To qualify as a transfer of assets, such assets must form a structure which is independent from the technical point of view, ie. a structure which is capable of carrying out economic stand-alone activities. The mere transfer of buildings or production facilities where the assets are situated does not by itself classify the operation as a transfer of assets. The business (or activity related to the assets) transferred to the successor can be continued by the successor in a different location, as long as the activity is maintained.
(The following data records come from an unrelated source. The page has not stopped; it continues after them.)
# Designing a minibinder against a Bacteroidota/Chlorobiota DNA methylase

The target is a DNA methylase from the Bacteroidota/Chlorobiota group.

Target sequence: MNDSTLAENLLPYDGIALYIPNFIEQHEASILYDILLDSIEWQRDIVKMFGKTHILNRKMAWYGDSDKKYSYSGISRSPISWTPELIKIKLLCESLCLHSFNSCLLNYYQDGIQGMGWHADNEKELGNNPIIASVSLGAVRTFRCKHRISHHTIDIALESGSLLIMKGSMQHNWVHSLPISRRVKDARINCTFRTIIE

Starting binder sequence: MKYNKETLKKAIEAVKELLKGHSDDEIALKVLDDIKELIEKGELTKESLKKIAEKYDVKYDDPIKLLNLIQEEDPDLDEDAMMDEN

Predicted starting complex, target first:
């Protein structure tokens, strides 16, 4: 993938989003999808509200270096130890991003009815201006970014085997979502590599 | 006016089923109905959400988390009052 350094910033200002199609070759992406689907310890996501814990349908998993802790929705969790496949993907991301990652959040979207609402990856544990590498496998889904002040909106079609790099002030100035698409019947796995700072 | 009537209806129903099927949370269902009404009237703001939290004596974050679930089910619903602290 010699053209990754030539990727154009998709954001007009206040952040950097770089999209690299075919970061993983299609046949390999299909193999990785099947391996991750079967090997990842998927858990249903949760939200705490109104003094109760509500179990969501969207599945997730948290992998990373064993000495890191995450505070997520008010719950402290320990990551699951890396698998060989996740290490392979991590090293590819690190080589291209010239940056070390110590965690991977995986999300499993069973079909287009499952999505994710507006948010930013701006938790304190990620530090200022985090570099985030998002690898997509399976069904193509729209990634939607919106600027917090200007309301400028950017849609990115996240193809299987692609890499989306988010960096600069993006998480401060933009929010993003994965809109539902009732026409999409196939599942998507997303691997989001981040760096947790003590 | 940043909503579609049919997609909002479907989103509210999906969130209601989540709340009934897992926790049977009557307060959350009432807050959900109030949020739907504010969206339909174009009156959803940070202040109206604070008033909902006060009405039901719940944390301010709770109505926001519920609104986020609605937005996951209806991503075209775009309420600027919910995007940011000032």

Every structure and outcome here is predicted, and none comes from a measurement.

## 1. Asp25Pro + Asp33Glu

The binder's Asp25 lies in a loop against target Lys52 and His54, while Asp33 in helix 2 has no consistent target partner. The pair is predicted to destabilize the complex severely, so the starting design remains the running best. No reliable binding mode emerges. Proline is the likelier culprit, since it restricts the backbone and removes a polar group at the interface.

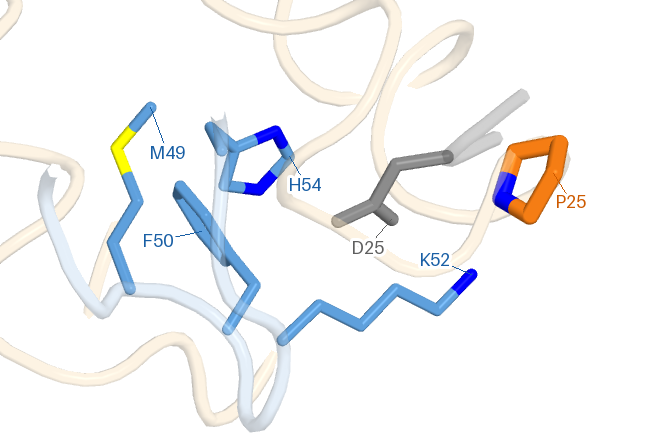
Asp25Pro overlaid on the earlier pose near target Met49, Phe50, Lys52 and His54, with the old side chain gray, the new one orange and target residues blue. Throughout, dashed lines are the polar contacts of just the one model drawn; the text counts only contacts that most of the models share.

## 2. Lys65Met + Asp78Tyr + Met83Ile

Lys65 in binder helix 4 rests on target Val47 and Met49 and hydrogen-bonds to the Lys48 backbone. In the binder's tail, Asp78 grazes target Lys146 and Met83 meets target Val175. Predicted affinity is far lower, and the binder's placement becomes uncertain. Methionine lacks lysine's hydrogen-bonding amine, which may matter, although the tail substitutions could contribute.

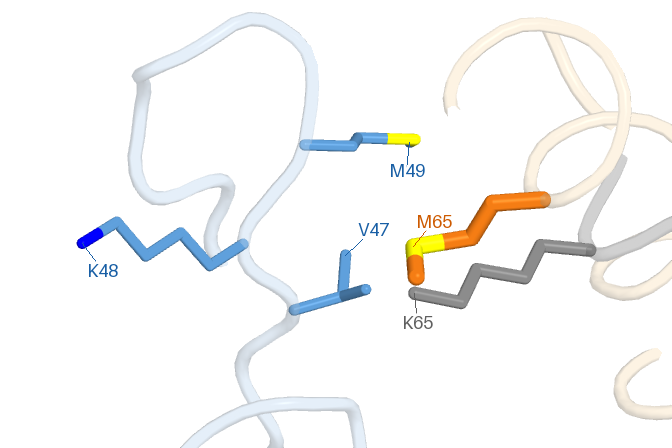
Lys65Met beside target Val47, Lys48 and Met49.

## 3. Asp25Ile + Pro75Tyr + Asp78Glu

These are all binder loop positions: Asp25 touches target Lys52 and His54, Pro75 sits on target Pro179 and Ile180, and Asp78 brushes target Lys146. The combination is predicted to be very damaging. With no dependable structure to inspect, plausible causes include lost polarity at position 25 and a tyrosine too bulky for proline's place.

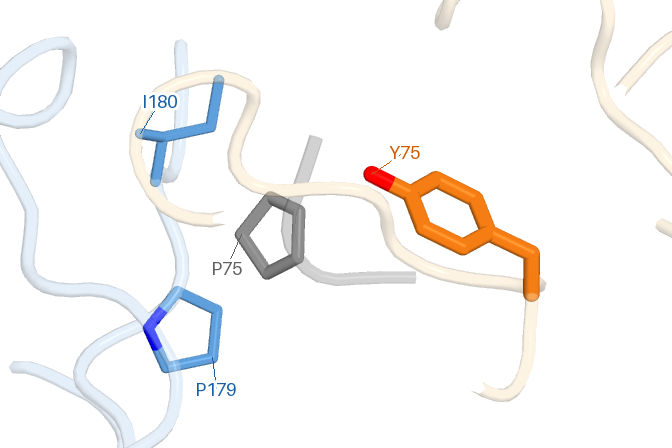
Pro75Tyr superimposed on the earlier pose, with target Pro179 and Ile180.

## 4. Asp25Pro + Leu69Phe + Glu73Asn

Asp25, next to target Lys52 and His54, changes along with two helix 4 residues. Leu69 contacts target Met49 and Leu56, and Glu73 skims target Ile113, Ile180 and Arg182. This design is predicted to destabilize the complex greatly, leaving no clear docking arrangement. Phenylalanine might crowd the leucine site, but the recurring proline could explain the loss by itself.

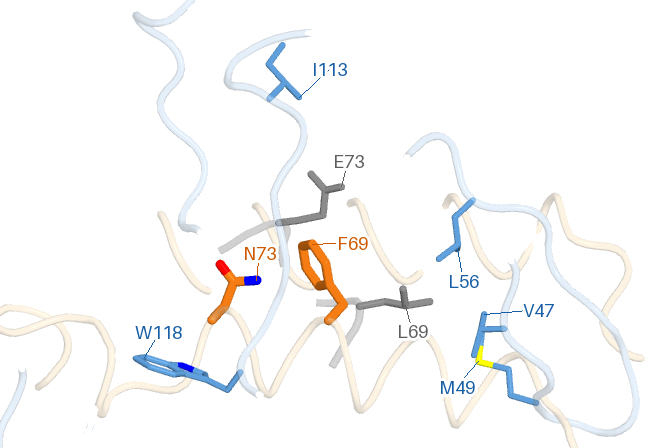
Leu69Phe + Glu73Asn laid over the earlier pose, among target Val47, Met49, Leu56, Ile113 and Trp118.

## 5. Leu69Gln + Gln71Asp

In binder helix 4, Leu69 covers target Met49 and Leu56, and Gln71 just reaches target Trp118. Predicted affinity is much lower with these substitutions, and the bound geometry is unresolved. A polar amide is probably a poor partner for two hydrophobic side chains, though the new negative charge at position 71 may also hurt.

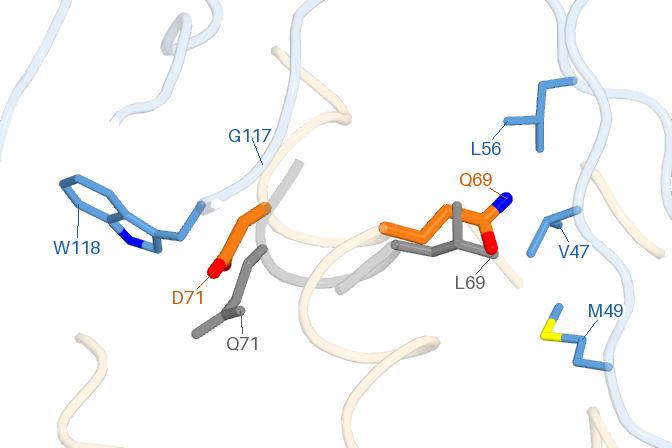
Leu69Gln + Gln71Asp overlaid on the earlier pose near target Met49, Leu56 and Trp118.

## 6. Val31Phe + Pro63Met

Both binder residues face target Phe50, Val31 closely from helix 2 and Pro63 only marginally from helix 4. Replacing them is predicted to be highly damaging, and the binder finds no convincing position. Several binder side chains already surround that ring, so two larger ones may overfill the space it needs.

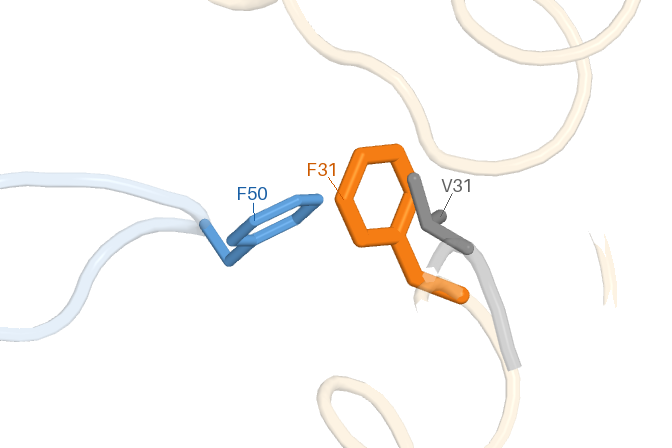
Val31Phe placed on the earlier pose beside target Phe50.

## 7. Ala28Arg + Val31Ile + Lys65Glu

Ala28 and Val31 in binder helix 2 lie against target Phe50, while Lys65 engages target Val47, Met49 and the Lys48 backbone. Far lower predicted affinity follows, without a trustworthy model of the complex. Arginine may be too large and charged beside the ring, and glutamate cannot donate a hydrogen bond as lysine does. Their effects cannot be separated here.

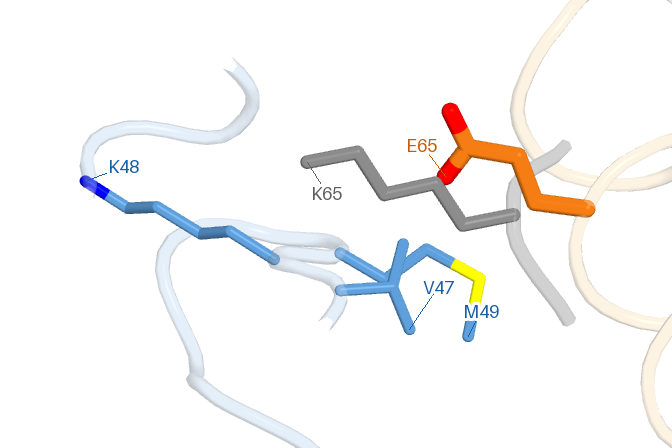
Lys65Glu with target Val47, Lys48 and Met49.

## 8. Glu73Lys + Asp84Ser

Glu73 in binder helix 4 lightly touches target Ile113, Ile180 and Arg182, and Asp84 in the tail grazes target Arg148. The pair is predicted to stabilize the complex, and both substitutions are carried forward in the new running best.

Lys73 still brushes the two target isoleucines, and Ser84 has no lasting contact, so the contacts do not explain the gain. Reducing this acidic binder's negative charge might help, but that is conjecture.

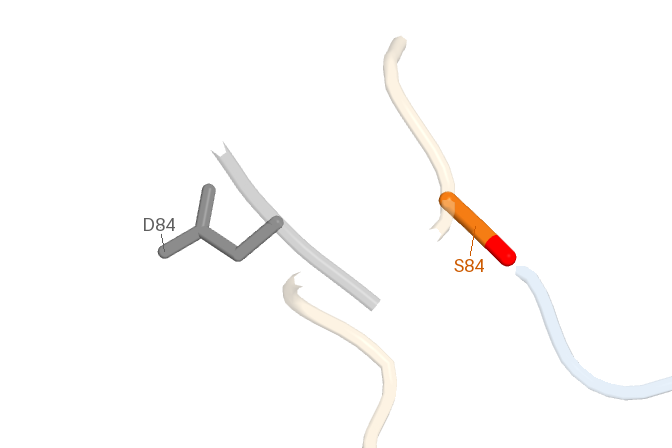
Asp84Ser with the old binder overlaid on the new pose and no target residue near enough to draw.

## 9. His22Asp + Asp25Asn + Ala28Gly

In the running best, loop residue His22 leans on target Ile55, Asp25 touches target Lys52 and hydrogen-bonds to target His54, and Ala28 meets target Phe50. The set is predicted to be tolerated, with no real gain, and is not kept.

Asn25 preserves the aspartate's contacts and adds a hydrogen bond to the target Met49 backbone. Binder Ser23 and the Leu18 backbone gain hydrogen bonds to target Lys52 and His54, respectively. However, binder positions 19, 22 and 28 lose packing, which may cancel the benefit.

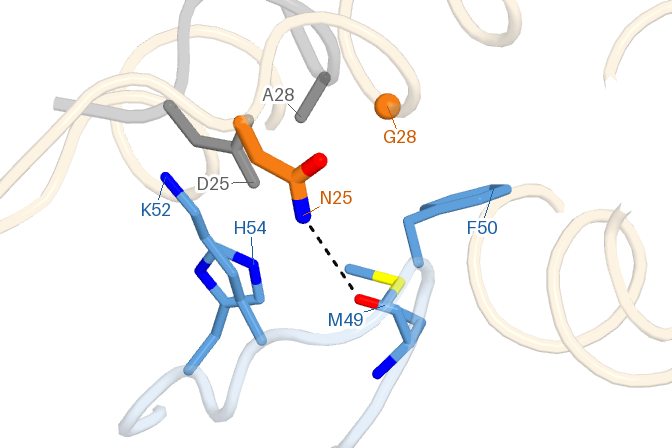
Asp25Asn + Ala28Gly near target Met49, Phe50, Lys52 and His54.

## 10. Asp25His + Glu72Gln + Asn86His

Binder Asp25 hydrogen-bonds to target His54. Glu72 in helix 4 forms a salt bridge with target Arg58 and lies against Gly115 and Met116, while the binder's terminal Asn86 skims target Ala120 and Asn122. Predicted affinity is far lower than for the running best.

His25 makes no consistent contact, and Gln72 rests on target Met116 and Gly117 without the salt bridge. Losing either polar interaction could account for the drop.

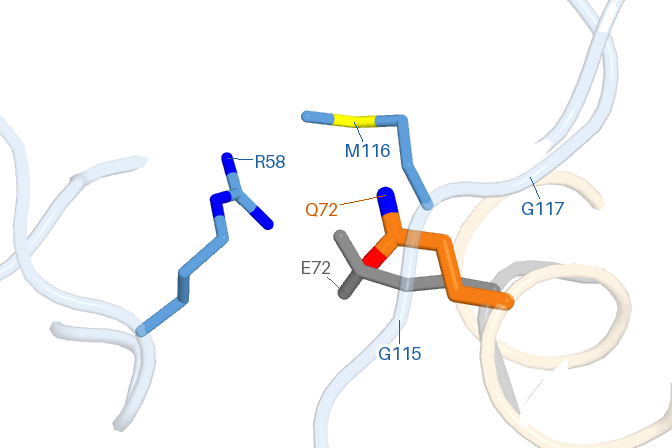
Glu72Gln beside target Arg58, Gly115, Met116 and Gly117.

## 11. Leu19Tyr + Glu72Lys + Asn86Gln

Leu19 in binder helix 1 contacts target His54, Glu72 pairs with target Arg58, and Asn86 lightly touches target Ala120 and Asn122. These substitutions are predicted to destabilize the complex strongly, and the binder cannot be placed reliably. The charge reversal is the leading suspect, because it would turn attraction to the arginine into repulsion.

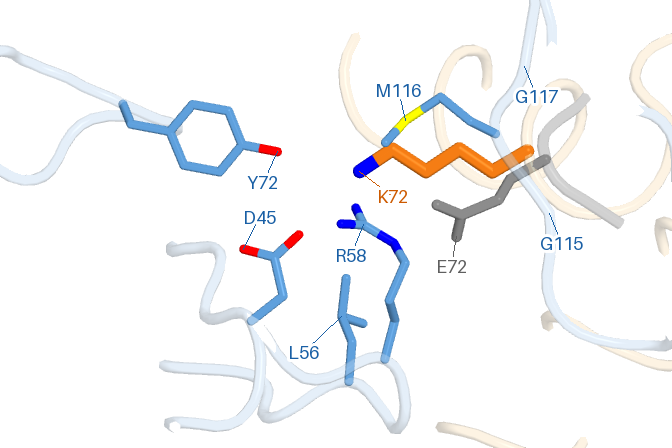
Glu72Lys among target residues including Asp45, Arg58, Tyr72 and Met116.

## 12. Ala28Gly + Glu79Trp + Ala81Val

It is questionable whether such activity can be altered by the transferee in any way whilst maintaining the assets' structure as when they were transferred. The European jurisprudence indicate that, in one casei), a tax authority established that the transferee must continue to operate the same type of business as the transferor because he is treated as the latter's successor. In the tax authoritys view there can be no continuation of the same legal entity without continuation of the same type of business, even though the VAT law of the country did not mention this obligation. The European Court of Justice ruled that it is not crucial that exactly the same type of activity must be carried out by the transferee.

Also, the mere transfer of assets (in total or part) does not qualify as a transfer unless the successor of the assets proves its intention to carry out the activity which was transferred and not to liquidate the activity or sell the assets. The transferee must therefore provide an affidavit to the transferor which states its intention.

Consequences for the buyer

The transferee will undertake the rights and obligations regarding the assets transferred. If the buyer is not registered for VAT purposes in Romania, the VAT already deducted by the vendor (transferor) regarding the assets must be adjusted by the buyer, which is a cumbersome operation. This reflects the principle that a VAT deduction is not appropriate when the input tax was paid on supplies which are not used to produce taxable supplies.

The adjustment of the VAT will be made at the date when the assets were obtained by the transferor and not at the date of the transfer.

For instance: a piece of equipment is purchased in January 2010; in September 2018 it is then sold to a business not registered for VAT purposes, as part of an asset transfer not subject to VAT. In this case, the VAT adjustment should be done by the transferee for the January 2010 VAT. The consequent adjustment is cumbersome and costly. It is, then, strongly recommended that the buyer should be registered for VAT in Romania in order to avoid such a problem.

Conclusion

The transfer of assets, either in their totality or parts thereof, is a complex operation and may be subject to interpretation from the Romanian tax authorities which can result in a classification different to the parties initial intention.

Steps are best taken to avoid VAT-corrections, and the risks of the parties involved should be distributed contractually. A detailed analysis by the parties might be a good preparation.